- The building after the partial collapse, and before its implosion.
- Interactive map of the Palace II area

General information
- Type: Residential
- Location: Rio de Janeiro, RJ, Brazil.
- Construction started: 1990
- Completed: 1995
- Demolished: February 28, 1998

Height
- Height: 138 m (420 ft)

Technical details
- Floor count: 22

Design and construction
- Civil engineer: Sérgio Naya

= Palace II (building) =

Collapsed building in Rio de Janeiro, Brazil

Palace II was a tower block built at Barra da Tijuca, Rio de Janeiro, Brazil. On February 22, 1998, parts of it collapsed, due to engineering error, killing eight people. Another part of its structure collapsed on February 27, 1998, and the remaining parts of the building were demolished on February 28, 1998. Before the building was demolished, researchers found empty piers and evidence of the usage of beach sand on the construction. All families had to move to hotels after the building's fall. They had no time to collect their personal objects in their apartments.

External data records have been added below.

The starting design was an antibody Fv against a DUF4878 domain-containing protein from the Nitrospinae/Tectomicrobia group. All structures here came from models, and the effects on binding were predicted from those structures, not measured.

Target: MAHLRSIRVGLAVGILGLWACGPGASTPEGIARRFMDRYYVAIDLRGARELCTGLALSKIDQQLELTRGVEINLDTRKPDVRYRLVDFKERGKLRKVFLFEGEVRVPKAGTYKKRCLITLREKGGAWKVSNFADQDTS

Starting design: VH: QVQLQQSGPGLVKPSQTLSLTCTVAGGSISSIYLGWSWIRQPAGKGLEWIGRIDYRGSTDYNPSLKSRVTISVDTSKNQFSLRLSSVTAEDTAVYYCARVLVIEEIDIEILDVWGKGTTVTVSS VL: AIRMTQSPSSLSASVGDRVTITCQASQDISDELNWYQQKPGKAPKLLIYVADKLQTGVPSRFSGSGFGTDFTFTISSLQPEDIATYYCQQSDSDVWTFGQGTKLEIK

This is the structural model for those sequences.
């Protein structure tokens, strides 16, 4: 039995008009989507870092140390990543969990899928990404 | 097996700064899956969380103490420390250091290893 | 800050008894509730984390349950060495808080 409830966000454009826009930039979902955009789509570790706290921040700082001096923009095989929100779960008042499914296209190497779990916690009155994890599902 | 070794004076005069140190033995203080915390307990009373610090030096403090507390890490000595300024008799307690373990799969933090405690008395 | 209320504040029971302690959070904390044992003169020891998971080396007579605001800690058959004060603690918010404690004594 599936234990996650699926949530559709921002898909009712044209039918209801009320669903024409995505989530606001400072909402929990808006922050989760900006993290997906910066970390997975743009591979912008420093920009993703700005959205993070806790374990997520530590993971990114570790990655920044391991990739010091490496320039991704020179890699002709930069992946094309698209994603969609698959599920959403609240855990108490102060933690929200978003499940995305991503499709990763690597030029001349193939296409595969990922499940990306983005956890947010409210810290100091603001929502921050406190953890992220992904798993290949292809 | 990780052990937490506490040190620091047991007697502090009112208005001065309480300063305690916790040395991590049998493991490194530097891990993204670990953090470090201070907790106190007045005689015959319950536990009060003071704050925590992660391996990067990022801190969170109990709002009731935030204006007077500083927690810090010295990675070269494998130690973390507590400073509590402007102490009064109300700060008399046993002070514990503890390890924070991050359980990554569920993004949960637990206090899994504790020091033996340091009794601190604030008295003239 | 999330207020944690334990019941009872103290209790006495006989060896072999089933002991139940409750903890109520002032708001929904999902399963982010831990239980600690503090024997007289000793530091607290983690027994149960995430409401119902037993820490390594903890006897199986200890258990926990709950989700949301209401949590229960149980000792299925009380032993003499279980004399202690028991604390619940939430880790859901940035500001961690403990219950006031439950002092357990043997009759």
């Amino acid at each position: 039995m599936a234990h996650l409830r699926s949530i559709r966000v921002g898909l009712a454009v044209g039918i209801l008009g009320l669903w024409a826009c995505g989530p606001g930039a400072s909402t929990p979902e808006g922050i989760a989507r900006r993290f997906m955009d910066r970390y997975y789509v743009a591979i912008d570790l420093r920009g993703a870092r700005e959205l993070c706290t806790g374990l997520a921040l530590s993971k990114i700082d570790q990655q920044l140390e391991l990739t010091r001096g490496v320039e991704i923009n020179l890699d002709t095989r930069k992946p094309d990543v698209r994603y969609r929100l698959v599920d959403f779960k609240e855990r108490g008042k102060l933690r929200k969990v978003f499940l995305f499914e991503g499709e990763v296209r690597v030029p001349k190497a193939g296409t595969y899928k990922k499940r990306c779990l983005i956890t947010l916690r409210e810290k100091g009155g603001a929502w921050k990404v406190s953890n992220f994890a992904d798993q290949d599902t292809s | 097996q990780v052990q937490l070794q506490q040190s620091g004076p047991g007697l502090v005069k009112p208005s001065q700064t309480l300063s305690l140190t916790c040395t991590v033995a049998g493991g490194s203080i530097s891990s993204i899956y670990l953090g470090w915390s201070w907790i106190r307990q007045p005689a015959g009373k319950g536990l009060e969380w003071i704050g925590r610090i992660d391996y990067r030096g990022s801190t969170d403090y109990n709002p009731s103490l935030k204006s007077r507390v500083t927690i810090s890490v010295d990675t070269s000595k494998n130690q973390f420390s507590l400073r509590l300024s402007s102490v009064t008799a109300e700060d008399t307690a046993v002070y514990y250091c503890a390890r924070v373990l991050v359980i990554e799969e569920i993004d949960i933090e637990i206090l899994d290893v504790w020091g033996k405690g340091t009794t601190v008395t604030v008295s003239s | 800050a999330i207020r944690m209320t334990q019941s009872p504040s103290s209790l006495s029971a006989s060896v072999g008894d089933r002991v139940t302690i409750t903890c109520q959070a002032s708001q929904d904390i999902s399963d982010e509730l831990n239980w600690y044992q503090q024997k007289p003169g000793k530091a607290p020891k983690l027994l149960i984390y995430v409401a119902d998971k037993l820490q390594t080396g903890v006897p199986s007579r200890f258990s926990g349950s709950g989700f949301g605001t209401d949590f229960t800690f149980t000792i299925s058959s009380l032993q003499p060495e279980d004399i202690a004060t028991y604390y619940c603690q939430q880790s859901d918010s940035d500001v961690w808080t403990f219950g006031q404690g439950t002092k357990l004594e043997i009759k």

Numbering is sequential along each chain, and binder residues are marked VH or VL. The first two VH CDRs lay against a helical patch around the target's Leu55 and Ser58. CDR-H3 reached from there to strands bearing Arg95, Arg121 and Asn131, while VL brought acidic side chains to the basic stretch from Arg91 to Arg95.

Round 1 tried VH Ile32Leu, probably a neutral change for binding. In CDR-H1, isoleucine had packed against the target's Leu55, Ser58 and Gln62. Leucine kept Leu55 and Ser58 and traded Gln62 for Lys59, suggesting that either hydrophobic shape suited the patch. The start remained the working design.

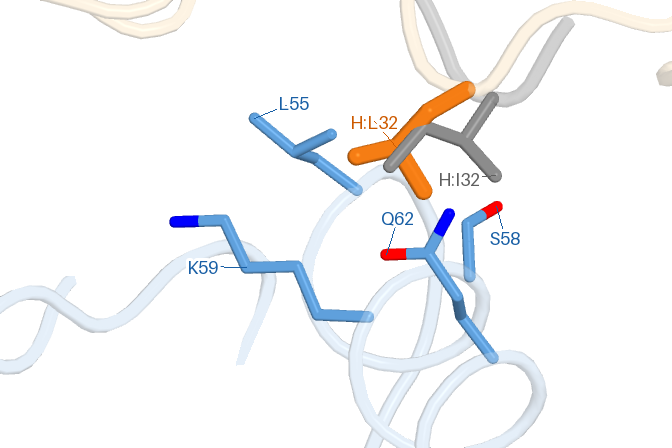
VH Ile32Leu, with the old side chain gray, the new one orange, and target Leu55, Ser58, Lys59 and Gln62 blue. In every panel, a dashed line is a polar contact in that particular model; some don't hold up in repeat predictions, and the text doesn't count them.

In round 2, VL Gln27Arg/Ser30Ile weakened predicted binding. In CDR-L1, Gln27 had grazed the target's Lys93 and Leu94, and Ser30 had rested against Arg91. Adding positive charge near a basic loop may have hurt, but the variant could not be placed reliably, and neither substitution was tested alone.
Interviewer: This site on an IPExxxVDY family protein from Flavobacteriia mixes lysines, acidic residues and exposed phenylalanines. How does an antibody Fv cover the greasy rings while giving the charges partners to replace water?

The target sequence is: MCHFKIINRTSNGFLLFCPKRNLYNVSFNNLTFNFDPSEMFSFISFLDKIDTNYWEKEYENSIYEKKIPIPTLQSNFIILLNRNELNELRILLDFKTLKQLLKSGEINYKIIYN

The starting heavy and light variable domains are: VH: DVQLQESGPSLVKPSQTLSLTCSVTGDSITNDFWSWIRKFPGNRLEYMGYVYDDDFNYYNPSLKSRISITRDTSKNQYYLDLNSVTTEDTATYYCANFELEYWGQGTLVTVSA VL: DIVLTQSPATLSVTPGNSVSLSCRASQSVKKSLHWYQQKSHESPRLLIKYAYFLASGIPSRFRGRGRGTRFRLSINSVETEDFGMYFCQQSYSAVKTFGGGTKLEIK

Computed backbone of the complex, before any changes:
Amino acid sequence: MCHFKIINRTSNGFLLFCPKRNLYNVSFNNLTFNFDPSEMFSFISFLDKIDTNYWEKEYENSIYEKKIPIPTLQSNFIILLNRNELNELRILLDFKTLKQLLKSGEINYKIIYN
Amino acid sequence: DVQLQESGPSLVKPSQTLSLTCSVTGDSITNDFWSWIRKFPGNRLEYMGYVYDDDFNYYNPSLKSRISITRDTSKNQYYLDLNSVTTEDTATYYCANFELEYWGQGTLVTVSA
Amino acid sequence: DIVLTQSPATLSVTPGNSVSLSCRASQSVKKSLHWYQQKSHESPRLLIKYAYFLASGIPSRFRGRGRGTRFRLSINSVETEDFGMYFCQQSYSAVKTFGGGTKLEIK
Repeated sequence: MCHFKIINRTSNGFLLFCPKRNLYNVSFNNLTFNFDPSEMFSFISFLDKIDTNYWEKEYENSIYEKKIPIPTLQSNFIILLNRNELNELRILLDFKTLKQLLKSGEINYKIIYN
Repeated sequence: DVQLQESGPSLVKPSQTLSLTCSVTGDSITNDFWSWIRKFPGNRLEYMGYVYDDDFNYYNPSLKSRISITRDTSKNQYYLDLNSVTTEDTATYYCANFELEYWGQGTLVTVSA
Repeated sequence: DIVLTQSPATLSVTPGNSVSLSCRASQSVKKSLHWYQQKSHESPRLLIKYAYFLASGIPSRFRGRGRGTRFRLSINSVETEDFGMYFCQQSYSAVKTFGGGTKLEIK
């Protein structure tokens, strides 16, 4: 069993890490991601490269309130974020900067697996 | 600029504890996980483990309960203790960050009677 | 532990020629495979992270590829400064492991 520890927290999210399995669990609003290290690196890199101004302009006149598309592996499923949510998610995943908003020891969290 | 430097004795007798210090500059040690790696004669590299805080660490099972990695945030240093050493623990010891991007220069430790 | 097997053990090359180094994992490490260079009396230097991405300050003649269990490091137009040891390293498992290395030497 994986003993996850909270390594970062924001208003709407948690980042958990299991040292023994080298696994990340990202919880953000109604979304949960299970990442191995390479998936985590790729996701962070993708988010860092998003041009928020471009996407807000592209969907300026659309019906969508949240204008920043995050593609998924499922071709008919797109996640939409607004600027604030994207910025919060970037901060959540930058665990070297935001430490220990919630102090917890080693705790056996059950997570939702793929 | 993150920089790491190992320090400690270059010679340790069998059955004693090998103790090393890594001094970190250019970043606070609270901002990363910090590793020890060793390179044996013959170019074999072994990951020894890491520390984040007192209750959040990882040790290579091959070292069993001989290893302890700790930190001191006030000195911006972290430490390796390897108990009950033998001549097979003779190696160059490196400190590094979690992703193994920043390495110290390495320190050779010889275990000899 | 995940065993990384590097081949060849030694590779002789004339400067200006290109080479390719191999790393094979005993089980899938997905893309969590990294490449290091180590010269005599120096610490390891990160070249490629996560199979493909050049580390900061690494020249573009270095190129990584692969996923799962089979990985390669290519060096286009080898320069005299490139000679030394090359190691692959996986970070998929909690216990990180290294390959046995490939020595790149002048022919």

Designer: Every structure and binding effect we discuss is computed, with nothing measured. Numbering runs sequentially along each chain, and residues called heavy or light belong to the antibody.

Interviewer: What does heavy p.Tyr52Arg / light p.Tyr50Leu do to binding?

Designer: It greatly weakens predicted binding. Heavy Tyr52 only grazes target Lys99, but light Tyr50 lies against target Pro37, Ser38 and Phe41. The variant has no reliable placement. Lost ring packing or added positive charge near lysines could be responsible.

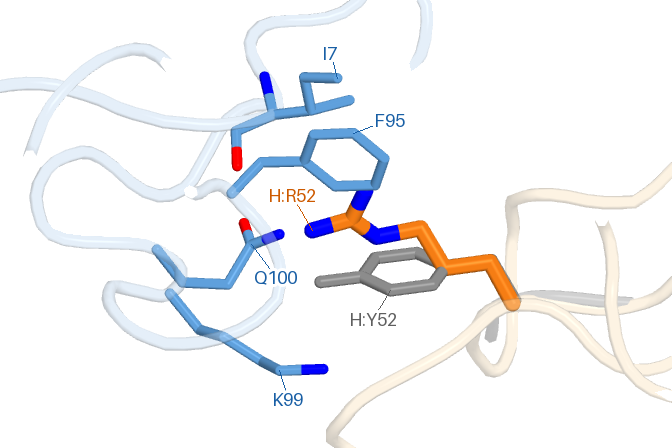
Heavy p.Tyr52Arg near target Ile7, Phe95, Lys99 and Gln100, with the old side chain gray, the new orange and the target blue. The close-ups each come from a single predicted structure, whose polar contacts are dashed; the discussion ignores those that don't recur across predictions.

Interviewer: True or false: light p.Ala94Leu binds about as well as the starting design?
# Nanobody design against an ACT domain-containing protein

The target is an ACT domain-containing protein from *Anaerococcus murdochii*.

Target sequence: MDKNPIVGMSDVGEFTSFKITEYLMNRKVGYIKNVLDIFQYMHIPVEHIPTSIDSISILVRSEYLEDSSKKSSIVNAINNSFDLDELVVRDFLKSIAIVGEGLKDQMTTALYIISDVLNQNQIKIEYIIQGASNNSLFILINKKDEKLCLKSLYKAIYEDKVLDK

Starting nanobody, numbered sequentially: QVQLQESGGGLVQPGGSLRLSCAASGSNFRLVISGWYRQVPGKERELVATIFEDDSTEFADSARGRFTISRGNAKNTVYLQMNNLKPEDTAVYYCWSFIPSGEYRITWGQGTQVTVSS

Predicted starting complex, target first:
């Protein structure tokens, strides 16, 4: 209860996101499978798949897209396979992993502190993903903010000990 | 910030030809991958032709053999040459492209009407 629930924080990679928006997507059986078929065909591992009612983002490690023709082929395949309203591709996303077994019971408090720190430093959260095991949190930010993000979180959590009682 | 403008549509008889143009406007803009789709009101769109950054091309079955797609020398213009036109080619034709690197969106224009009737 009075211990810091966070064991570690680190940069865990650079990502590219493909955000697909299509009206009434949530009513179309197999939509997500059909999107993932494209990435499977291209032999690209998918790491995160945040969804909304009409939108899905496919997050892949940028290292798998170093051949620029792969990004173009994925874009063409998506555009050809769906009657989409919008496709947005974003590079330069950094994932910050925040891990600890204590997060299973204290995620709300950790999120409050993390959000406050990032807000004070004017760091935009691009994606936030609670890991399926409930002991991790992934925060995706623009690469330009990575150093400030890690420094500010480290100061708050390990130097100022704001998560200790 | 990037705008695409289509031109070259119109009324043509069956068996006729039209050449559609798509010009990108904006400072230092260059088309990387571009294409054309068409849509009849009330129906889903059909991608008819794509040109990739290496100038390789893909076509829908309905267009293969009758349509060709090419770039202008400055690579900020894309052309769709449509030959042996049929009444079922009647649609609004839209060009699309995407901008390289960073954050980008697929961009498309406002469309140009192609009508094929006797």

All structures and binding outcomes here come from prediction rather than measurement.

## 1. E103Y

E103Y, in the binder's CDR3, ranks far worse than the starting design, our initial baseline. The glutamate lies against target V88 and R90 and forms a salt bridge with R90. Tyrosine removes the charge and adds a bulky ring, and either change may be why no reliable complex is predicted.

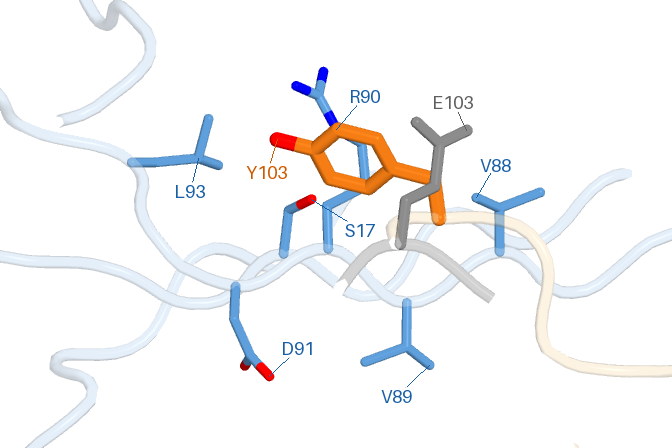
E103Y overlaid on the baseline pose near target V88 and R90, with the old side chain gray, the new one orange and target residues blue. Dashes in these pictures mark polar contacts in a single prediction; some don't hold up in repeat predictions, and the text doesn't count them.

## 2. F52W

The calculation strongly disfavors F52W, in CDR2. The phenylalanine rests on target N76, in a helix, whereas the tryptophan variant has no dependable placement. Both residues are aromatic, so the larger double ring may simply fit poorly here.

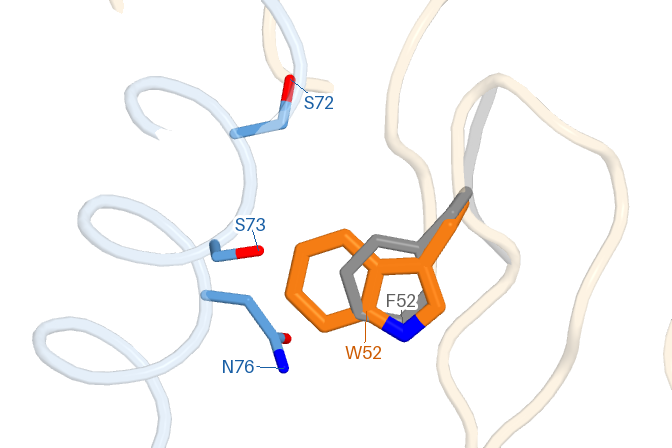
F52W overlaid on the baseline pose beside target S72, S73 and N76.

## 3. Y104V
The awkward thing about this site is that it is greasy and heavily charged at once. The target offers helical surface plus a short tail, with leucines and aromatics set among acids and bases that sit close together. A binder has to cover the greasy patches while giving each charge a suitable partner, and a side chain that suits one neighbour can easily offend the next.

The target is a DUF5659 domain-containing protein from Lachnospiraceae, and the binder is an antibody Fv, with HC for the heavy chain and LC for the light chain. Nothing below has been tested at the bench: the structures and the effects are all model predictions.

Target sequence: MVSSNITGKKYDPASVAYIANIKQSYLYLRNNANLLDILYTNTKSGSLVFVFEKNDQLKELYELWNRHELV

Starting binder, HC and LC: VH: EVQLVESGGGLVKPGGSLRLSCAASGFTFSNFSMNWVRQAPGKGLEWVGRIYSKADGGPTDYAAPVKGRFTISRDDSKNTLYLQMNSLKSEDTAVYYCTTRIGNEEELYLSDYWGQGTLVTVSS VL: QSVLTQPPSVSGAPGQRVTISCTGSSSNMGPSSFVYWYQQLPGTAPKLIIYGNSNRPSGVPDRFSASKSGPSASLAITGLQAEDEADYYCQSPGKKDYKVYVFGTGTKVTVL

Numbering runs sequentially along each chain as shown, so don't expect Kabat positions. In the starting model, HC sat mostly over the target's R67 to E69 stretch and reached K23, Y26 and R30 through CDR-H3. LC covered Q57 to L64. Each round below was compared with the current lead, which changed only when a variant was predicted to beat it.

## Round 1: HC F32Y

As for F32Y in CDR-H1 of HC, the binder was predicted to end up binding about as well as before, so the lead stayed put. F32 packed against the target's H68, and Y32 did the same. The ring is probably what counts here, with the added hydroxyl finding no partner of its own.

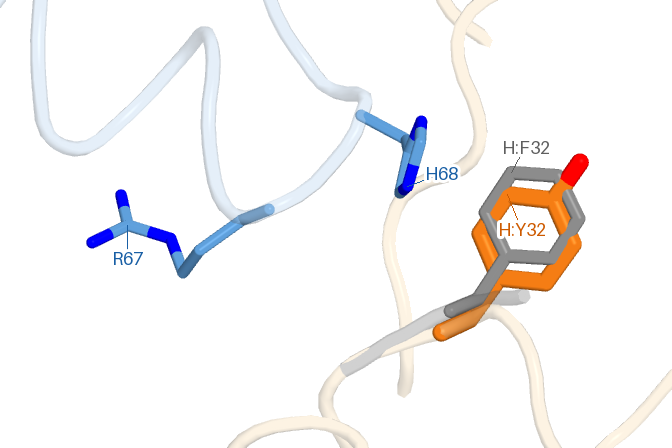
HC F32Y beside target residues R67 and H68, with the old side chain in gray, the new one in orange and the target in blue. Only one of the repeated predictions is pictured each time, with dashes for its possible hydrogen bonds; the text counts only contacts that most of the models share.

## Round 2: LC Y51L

Although most of them have not yet received any kind of indemnity from the company responsible for building their homes, the Superior Court of Justice of Brazil announced, on April 9, 2008, the unblocking of 13 million reais (~6.5 million US dollars) earned through the auction of a property of Sérgio Naya, the civil engineer who had designed and built the building, which will be given to the 130 families who lived there.